Maybe Oprah's closing messages made me more philisophical.....Maybe its Tornadoes in  Blog neighbor's back yards,,,or maybe it's being under the weather....Whatever the reason, I think it's a good time to be reflective..

I'm appreciative-  Divorce/widowhood/loss of close friends/two tours of Iraq metaphorically with my son, "loss of a Grandchild" and more-they were/ARE Hell,,,,,for any of us. But I'd like to think they made me stronger.....more appreciative, more reflective. And, I guess I'd tell you also that I used to get "Mad as Hell" when people told me HOW Strong I was.  Well, yes, and no. In some ways, I'd give ANYTHING, to NOT be Strong! To have life just go along evenly, contentedly and steady. But I'd like to think that all the adversity DID help me to be a better person. More understanding. More compassionate.So? This Morning? I woke up with an Elephant on my Chest. I'd like to think it's a compassionate Elephant.......
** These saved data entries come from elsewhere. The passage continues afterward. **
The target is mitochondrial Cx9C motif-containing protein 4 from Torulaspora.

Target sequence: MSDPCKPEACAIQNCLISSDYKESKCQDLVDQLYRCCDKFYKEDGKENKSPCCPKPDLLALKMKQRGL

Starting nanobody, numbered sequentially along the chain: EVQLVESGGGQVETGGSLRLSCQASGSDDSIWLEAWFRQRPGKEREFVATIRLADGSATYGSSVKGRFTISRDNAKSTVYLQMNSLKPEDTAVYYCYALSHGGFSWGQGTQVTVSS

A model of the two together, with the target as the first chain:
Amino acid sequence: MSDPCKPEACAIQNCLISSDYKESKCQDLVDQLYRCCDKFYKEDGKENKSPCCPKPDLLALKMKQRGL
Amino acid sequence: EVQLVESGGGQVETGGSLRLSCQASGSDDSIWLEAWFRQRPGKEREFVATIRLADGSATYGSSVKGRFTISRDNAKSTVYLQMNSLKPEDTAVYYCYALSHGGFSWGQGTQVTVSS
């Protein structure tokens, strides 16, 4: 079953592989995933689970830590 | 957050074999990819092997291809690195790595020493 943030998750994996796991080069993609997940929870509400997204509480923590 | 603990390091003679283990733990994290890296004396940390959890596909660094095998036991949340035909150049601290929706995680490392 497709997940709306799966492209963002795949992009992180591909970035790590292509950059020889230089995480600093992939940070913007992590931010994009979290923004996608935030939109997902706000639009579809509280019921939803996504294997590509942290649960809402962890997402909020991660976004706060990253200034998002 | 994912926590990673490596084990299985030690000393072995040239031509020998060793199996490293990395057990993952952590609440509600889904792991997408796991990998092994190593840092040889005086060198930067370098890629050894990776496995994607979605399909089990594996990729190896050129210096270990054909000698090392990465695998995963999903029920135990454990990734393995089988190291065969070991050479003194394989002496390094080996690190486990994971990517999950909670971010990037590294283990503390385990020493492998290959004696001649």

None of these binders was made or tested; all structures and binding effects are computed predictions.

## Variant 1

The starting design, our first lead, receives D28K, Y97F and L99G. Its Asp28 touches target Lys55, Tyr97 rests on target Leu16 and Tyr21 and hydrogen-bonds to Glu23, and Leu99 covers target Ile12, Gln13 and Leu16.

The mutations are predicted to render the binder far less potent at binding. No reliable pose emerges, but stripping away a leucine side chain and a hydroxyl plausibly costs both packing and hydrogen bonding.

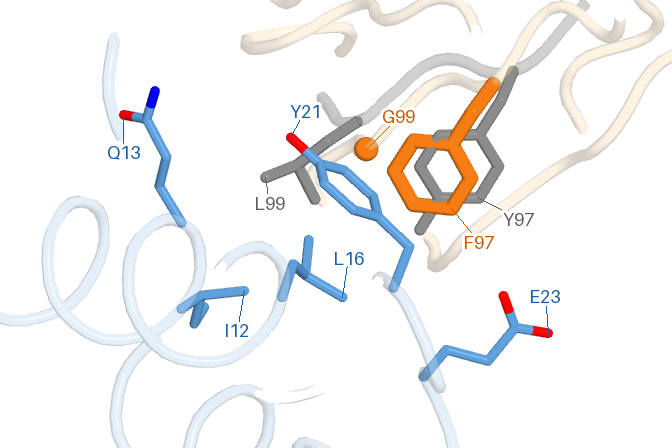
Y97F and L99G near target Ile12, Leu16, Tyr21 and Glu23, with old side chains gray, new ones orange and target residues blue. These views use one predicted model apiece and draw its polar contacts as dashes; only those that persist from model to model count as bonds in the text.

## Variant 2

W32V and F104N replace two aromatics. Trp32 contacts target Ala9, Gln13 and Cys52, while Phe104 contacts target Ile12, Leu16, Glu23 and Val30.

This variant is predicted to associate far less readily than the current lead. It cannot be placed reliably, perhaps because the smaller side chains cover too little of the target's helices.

 And I'd also say, Compassion is  part of what makes me do the TYPE of art I do today.....Whimsey/Color/Fun! Because, yes, life CAN be hard! I create things that make ME happy,,,,,and hopefully others too! 

Case in point: I sold a Birthday hat to a Grandma this weekend at Joyworks for her grandaughter's 1st Birthday! She was SO excited,,,,,,,,,and I got all excited TOO, just knowing I was going to be a little part of this "Landmark" event! In my own little "Crafty" way, I took part in a Major family celebration! Wowza!

As Oprah stated,,,,,our contributions may be SMALL,,,,,,but they still mean a LOT, to someone. To ONE Grandma, or One family, to one neighbor, to one friend. Making a difference in the world. My birthday hats, or crowns, or wands, or wedding cake toppers aren't going to Change the World,,,,,But they come from my heart, my experiences, my passion and hopefully,,,,,,they make a little memory in someone's life.

I wish that for ALL of you,,,,,,Big or Small. Make a difference in someone's life. Through your compassion, your listening, your caring, your creativity.

And now,,,,,I'm getting off my soap box,,,,,,,or maybe my "Cough Drop" Box........and wishing you all the BEST! (Now where did I put the Elephant???)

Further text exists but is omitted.